[Physics] A telescope with a bunch of small mirrors

optics

Together with colleagues we got this question. Imagine to take small mirrors, the size for example of a dentist mirror, and stick them to a wooden frame with a parabolic shape. Each mirror is flat, and once set of the frame it can be aligned properly with screws so that it redirects its reflection towards the focus of the parabola. All the parabolic surface is covered with these small mirrors.

Now, if you build a Newtonian telescope out of this system, would you get a decent telescope? I expect it to be affected by various aberrations, but would it work ?

Best Answer

The telescope you describe would work in some sense, but it depends strongly on how you define what it means for a telescope to work.

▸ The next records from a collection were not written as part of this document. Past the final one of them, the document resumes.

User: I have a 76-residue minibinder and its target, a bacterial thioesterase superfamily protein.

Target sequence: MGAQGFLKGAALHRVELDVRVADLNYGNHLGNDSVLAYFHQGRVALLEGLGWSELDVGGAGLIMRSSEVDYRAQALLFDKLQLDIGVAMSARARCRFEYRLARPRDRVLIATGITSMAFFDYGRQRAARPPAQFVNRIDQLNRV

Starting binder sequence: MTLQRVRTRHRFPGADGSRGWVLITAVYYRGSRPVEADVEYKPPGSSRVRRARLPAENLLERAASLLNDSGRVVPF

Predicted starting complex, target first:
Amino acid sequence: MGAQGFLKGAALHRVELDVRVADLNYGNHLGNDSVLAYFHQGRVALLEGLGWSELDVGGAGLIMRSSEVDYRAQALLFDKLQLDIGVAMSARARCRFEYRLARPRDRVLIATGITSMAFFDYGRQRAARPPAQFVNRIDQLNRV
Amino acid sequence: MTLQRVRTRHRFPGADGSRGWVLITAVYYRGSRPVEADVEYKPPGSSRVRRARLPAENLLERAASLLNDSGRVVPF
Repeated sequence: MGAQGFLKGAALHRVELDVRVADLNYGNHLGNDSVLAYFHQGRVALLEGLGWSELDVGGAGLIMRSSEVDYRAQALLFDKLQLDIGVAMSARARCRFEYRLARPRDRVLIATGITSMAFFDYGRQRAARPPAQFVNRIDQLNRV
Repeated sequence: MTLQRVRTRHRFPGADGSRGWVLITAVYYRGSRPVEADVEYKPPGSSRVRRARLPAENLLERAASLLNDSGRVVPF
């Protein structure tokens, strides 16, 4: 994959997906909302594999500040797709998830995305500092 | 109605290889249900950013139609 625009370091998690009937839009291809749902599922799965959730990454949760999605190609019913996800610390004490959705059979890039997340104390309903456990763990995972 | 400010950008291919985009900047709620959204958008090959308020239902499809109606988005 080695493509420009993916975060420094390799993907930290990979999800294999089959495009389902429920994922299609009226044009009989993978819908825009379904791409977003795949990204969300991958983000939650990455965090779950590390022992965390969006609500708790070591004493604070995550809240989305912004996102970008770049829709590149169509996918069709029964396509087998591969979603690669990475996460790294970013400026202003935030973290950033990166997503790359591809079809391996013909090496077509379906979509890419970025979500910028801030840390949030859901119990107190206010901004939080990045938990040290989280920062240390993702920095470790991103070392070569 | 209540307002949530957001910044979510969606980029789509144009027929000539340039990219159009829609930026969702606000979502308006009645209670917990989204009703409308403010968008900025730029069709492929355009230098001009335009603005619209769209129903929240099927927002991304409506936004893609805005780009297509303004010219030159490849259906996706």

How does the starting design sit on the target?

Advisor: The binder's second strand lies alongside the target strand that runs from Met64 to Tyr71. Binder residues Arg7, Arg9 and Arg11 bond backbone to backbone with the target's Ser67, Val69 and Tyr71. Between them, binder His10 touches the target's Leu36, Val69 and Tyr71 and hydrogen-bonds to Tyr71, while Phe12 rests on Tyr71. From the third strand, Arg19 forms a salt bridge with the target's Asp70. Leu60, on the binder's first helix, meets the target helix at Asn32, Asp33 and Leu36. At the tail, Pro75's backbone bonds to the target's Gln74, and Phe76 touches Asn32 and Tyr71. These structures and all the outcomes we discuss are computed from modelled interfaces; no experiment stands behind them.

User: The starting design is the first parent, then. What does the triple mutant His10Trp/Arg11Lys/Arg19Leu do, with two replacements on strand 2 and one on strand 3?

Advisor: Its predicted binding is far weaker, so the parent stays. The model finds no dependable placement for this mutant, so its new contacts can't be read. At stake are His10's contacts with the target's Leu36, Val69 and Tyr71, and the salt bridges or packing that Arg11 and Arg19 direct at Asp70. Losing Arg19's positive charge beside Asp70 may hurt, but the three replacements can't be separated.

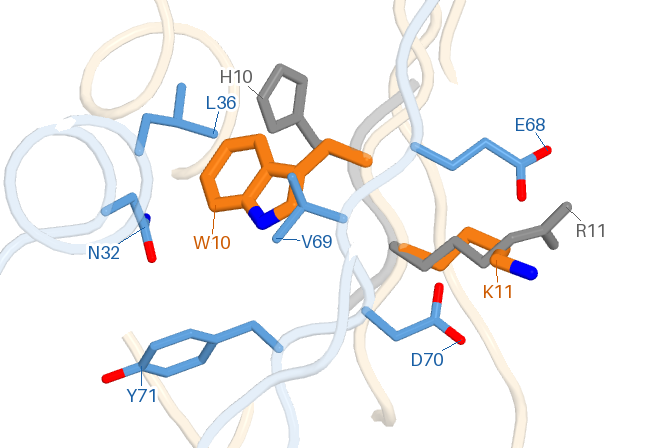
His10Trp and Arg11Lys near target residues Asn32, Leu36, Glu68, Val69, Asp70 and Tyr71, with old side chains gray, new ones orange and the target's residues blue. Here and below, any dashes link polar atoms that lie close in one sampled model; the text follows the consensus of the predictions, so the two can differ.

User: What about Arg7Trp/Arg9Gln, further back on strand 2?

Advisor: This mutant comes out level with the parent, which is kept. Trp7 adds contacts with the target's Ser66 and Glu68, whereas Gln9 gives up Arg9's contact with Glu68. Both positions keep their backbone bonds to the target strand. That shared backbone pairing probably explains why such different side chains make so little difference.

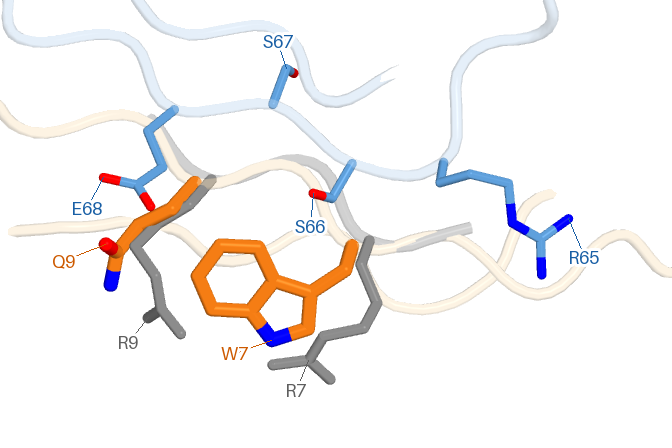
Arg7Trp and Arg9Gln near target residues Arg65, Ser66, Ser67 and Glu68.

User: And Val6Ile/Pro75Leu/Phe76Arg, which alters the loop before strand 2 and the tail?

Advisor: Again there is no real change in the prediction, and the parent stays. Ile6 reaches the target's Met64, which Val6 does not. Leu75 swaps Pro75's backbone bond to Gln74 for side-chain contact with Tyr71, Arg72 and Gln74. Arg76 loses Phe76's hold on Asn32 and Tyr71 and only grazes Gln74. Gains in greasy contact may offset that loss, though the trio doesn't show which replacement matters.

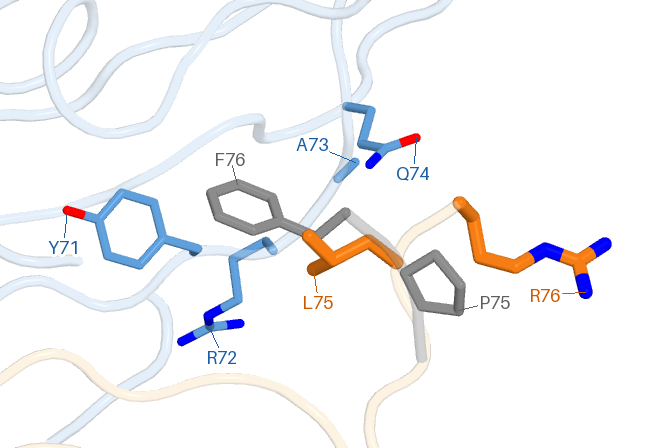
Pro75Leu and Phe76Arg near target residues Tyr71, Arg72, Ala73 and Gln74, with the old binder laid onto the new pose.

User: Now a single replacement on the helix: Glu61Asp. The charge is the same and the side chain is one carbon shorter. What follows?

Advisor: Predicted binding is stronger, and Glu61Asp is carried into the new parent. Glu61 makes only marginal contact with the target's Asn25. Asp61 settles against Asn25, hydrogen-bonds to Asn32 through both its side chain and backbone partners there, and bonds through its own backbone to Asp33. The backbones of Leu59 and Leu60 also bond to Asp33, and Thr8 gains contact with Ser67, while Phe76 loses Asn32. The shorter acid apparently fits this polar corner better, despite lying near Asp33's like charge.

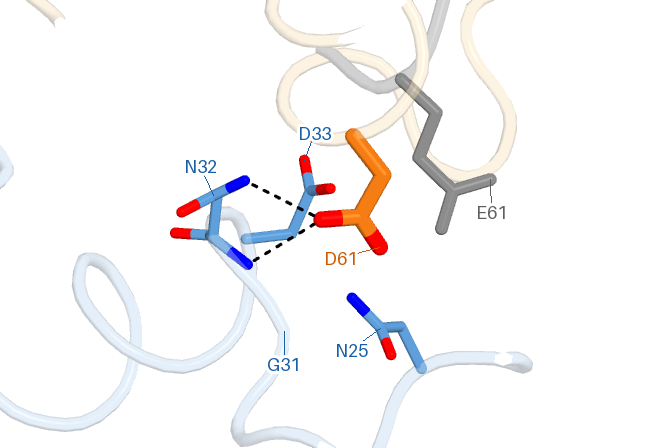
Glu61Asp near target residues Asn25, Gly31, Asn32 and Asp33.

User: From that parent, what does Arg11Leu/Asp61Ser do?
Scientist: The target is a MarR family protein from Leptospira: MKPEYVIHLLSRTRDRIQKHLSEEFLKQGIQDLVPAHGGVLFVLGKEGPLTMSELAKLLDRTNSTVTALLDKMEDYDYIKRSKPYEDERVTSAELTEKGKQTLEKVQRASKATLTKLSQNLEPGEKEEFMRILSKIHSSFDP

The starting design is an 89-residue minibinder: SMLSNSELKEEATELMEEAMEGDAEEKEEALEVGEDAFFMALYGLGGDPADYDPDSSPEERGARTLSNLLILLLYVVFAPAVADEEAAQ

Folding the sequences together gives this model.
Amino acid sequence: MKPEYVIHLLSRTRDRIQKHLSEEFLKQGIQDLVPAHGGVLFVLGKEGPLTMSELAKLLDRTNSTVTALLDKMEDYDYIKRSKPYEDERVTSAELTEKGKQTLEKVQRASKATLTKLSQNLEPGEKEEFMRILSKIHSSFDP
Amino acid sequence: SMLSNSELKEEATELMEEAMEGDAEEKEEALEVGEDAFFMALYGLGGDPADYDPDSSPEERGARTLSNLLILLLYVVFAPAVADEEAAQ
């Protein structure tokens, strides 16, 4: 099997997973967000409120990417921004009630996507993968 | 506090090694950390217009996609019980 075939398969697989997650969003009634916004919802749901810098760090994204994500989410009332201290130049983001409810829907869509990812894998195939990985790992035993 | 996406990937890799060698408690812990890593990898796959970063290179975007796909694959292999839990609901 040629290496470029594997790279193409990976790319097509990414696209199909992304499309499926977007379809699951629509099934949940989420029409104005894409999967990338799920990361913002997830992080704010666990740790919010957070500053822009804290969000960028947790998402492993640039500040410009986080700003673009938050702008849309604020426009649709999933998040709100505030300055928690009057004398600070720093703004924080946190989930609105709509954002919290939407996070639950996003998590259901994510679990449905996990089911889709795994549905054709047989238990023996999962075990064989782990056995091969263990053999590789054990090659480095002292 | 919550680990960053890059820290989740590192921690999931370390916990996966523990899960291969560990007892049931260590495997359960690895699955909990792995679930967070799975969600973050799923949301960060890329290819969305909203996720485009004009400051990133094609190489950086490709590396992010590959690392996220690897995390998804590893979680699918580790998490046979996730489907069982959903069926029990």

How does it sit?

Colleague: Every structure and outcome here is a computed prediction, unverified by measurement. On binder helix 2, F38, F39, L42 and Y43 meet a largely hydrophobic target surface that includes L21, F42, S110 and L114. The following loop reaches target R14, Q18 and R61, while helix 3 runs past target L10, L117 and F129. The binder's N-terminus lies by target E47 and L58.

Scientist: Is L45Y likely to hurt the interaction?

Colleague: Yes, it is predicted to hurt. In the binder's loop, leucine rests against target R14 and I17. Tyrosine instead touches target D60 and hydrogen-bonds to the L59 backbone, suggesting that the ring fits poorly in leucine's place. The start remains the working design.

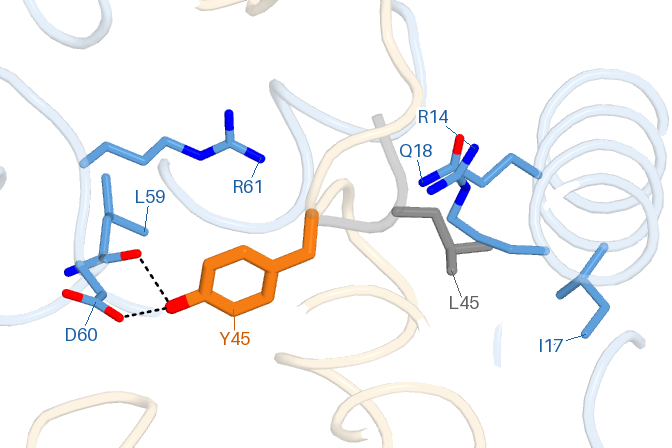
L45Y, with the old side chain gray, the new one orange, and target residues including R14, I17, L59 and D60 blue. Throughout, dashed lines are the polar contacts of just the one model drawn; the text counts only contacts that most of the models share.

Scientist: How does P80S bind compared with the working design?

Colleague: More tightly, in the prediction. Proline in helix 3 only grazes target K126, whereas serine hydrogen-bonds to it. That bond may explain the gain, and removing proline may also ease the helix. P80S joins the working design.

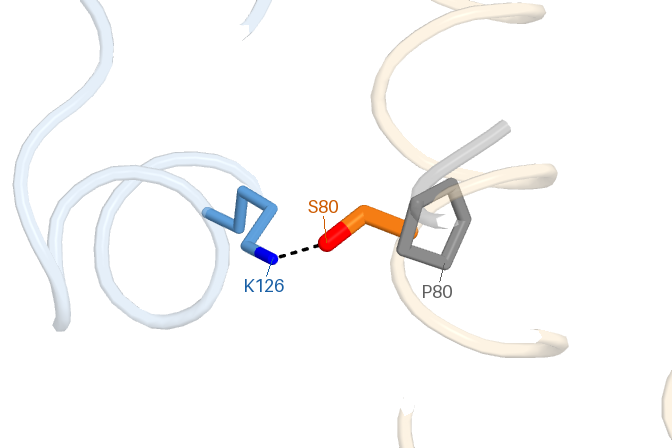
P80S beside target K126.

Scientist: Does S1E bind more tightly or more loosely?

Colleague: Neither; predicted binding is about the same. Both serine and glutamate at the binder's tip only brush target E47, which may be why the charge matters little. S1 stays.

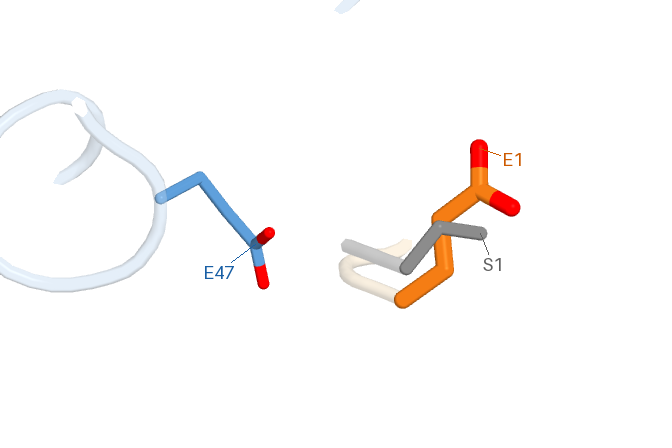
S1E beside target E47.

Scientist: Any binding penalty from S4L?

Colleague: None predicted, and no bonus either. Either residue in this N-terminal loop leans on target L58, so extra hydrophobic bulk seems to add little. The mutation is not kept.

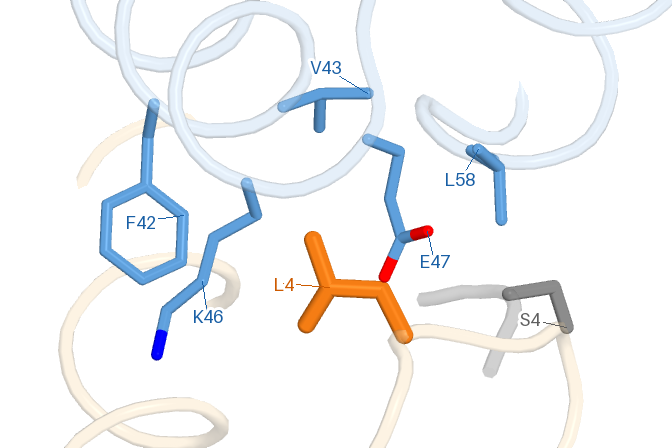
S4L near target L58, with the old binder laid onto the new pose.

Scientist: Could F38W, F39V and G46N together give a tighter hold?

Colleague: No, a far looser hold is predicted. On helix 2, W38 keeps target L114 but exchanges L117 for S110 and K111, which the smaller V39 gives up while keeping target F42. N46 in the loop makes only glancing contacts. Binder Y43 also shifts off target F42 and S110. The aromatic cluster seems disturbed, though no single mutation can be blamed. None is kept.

Combining many mirrors to behave as a single large mirror is possible, but those individual mirror segments must still be appropriately curved to achieve good optical performance. When building telescope mirrors for modern astronomy, we are concerned with deviations of the mirror shape from the ideal curve by distances on the order of nanometers. If the whole mirror surface were composed of small flat disks, that would be like using a mirror that deviates from the ideal shape by many millimeters, over it's whole surface!

This sort of thing would be fine for collecting light, and in fact similar systems are used in solar power generation, where one only needs to collect light at some central location, rather than produce an image. In a telescope however, you need very high optical quality to do much of anything.